> [WORK INSTRUCTION]
When copying the records below, keep every word as it is and drop the images.

:: INPUT FOR THIS TASK

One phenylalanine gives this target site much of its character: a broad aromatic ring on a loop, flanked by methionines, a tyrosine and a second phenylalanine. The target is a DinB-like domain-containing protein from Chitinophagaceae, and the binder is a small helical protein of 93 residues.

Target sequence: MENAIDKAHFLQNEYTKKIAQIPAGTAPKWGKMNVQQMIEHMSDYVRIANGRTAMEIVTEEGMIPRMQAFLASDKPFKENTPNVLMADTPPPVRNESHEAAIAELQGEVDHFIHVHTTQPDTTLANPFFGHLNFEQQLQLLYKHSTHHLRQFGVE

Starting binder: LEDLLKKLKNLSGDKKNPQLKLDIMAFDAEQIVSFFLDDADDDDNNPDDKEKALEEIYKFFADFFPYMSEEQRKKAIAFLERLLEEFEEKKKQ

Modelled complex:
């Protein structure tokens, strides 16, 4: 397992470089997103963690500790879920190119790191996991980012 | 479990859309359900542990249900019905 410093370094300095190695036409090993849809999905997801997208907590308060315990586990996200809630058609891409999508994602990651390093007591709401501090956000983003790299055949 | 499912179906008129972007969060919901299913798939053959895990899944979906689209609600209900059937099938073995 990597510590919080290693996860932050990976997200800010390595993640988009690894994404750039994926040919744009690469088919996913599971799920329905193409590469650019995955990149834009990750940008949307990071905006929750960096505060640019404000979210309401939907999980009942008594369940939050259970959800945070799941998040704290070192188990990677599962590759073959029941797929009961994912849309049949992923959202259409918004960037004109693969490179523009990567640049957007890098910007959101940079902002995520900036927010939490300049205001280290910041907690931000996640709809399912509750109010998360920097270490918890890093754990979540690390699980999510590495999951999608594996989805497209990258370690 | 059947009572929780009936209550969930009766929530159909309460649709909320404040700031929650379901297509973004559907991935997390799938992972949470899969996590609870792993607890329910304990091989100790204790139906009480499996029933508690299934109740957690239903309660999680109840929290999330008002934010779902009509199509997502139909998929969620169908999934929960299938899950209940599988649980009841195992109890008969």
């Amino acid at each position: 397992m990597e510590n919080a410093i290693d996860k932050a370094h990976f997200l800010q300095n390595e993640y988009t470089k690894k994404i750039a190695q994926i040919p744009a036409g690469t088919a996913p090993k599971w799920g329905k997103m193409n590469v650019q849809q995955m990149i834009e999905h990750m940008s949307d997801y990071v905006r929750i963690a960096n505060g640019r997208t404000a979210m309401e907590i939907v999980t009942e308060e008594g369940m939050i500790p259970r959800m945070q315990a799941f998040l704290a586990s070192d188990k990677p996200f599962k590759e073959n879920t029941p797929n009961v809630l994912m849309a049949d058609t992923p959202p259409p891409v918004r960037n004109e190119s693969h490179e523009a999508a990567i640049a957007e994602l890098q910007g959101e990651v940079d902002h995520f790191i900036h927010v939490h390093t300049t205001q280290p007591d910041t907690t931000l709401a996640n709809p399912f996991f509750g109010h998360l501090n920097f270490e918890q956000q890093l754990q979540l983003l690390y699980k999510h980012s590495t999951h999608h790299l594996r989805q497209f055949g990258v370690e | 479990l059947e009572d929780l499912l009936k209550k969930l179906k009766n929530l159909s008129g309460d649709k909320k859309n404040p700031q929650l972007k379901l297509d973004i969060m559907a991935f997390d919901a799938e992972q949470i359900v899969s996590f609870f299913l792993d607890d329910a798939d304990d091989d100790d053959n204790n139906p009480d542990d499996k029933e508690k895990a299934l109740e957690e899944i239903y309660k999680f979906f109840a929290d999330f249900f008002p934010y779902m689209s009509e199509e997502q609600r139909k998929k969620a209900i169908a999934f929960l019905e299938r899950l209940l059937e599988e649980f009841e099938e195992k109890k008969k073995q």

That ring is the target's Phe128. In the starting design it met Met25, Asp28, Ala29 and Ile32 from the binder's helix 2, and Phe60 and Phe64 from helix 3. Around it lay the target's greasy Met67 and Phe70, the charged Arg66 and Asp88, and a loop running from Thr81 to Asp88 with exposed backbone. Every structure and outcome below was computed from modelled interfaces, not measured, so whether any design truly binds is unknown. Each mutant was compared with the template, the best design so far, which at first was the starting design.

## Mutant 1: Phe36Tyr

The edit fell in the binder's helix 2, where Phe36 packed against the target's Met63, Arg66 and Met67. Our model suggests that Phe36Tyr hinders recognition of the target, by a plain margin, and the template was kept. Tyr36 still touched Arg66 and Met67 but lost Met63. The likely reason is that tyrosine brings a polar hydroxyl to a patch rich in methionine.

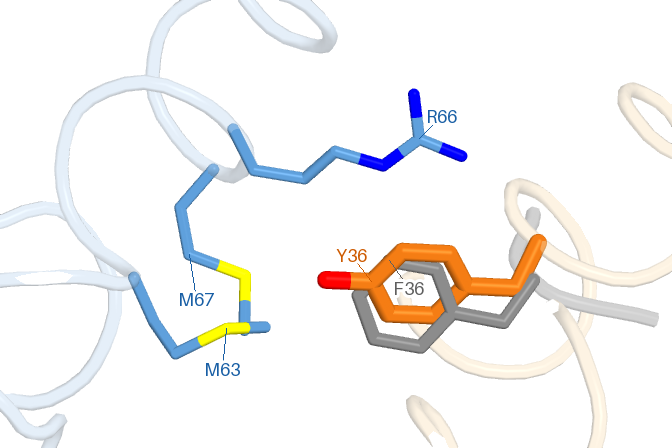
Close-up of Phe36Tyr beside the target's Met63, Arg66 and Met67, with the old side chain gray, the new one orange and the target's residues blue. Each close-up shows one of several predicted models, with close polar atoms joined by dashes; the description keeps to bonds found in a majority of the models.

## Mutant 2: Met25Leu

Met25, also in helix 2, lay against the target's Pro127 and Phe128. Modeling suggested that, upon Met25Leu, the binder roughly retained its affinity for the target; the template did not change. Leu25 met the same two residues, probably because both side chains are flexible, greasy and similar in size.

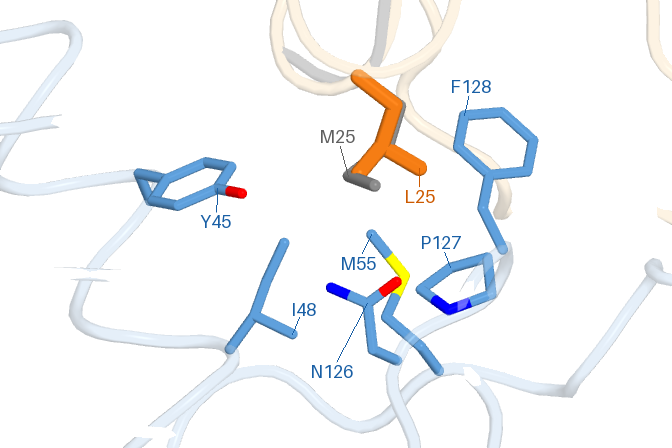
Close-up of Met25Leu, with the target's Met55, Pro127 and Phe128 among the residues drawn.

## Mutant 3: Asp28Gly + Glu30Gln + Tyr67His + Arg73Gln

::::

> [SOLUTION FOR THIS EXERCISE]
One phenylalanine gives this target site much of its character: a broad aromatic ring on a loop, flanked by methionines, a tyrosine and a second phenylalanine. The target is a DinB-like domain-containing protein from Chitinophagaceae, and the binder is a small helical protein of 93 residues.

Target sequence: MENAIDKAHFLQNEYTKKIAQIPAGTAPKWGKMNVQQMIEHMSDYVRIANGRTAMEIVTEEGMIPRMQAFLASDKPFKENTPNVLMADTPPPVRNESHEAAIAELQGEVDHFIHVHTTQPDTTLANPFFGHLNFEQQLQLLYKHSTHHLRQFGVE

Starting binder: LEDLLKKLKNLSGDKKNPQLKLDIMAFDAEQIVSFFLDDADDDDNNPDDKEKALEEIYKFFADFFPYMSEEQRKKAIAFLERLLEEFEEKKKQ

Modelled complex:
């Protein structure tokens, strides 16, 4: 397992470089997103963690500790879920190119790191996991980012 | 479990859309359900542990249900019905 410093370094300095190695036409090993849809999905997801997208907590308060315990586990996200809630058609891409999508994602990651390093007591709401501090956000983003790299055949 | 499912179906008129972007969060919901299913798939053959895990899944979906689209609600209900059937099938073995 990597510590919080290693996860932050990976997200800010390595993640988009690894994404750039994926040919744009690469088919996913599971799920329905193409590469650019995955990149834009990750940008949307990071905006929750960096505060640019404000979210309401939907999980009942008594369940939050259970959800945070799941998040704290070192188990990677599962590759073959029941797929009961994912849309049949992923959202259409918004960037004109693969490179523009990567640049957007890098910007959101940079902002995520900036927010939490300049205001280290910041907690931000996640709809399912509750109010998360920097270490918890890093754990979540690390699980999510590495999951999608594996989805497209990258370690 | 059947009572929780009936209550969930009766929530159909309460649709909320404040700031929650379901297509973004559907991935997390799938992972949470899969996590609870792993607890329910304990091989100790204790139906009480499996029933508690299934109740957690239903309660999680109840929290999330008002934010779902009509199509997502139909998929969620169908999934929960299938899950209940599988649980009841195992109890008969």
């Amino acid at each position: 397992m990597e510590n919080a410093i290693d996860k932050a370094h990976f997200l800010q300095n390595e993640y988009t470089k690894k994404i750039a190695q994926i040919p744009a036409g690469t088919a996913p090993k599971w799920g329905k997103m193409n590469v650019q849809q995955m990149i834009e999905h990750m940008s949307d997801y990071v905006r929750i963690a960096n505060g640019r997208t404000a979210m309401e907590i939907v999980t009942e308060e008594g369940m939050i500790p259970r959800m945070q315990a799941f998040l704290a586990s070192d188990k990677p996200f599962k590759e073959n879920t029941p797929n009961v809630l994912m849309a049949d058609t992923p959202p259409p891409v918004r960037n004109e190119s693969h490179e523009a999508a990567i640049a957007e994602l890098q910007g959101e990651v940079d902002h995520f790191i900036h927010v939490h390093t300049t205001q280290p007591d910041t907690t931000l709401a996640n709809p399912f996991f509750g109010h998360l501090n920097f270490e918890q956000q890093l754990q979540l983003l690390y699980k999510h980012s590495t999951h999608h790299l594996r989805q497209f055949g990258v370690e | 479990l059947e009572d929780l499912l009936k209550k969930l179906k009766n929530l159909s008129g309460d649709k909320k859309n404040p700031q929650l972007k379901l297509d973004i969060m559907a991935f997390d919901a799938e992972q949470i359900v899969s996590f609870f299913l792993d607890d329910a798939d304990d091989d100790d053959n204790n139906p009480d542990d499996k029933e508690k895990a299934l109740e957690e899944i239903y309660k999680f979906f109840a929290d999330f249900f008002p934010y779902m689209s009509e199509e997502q609600r139909k998929k969620a209900i169908a999934f929960l019905e299938r899950l209940l059937e599988e649980f009841e099938e195992k109890k008969k073995q």

That ring is the target's Phe128. In the starting design it met Met25, Asp28, Ala29 and Ile32 from the binder's helix 2, and Phe60 and Phe64 from helix 3. Around it lay the target's greasy Met67 and Phe70, the charged Arg66 and Asp88, and a loop running from Thr81 to Asp88 with exposed backbone. Every structure and outcome below was computed from modelled interfaces, not measured, so whether any design truly binds is unknown. Each mutant was compared with the template, the best design so far, which at first was the starting design.

## Mutant 1: Phe36Tyr

The edit fell in the binder's helix 2, where Phe36 packed against the target's Met63, Arg66 and Met67. Our model suggests that Phe36Tyr hinders recognition of the target, by a plain margin, and the template was kept. Tyr36 still touched Arg66 and Met67 but lost Met63. The likely reason is that tyrosine brings a polar hydroxyl to a patch rich in methionine.

Close-up of Phe36Tyr beside the target's Met63, Arg66 and Met67, with the old side chain gray, the new one orange and the target's residues blue. Each close-up shows one of several predicted models, with close polar atoms joined by dashes; the description keeps to bonds found in a majority of the models.

## Mutant 2: Met25Leu

Met25, also in helix 2, lay against the target's Pro127 and Phe128. Modeling suggested that, upon Met25Leu, the binder roughly retained its affinity for the target; the template did not change. Leu25 met the same two residues, probably because both side chains are flexible, greasy and similar in size.

Close-up of Met25Leu, with the target's Met55, Pro127 and Phe128 among the residues drawn.

## Mutant 3: Asp28Gly + Glu30Gln + Tyr67His + Arg73Gln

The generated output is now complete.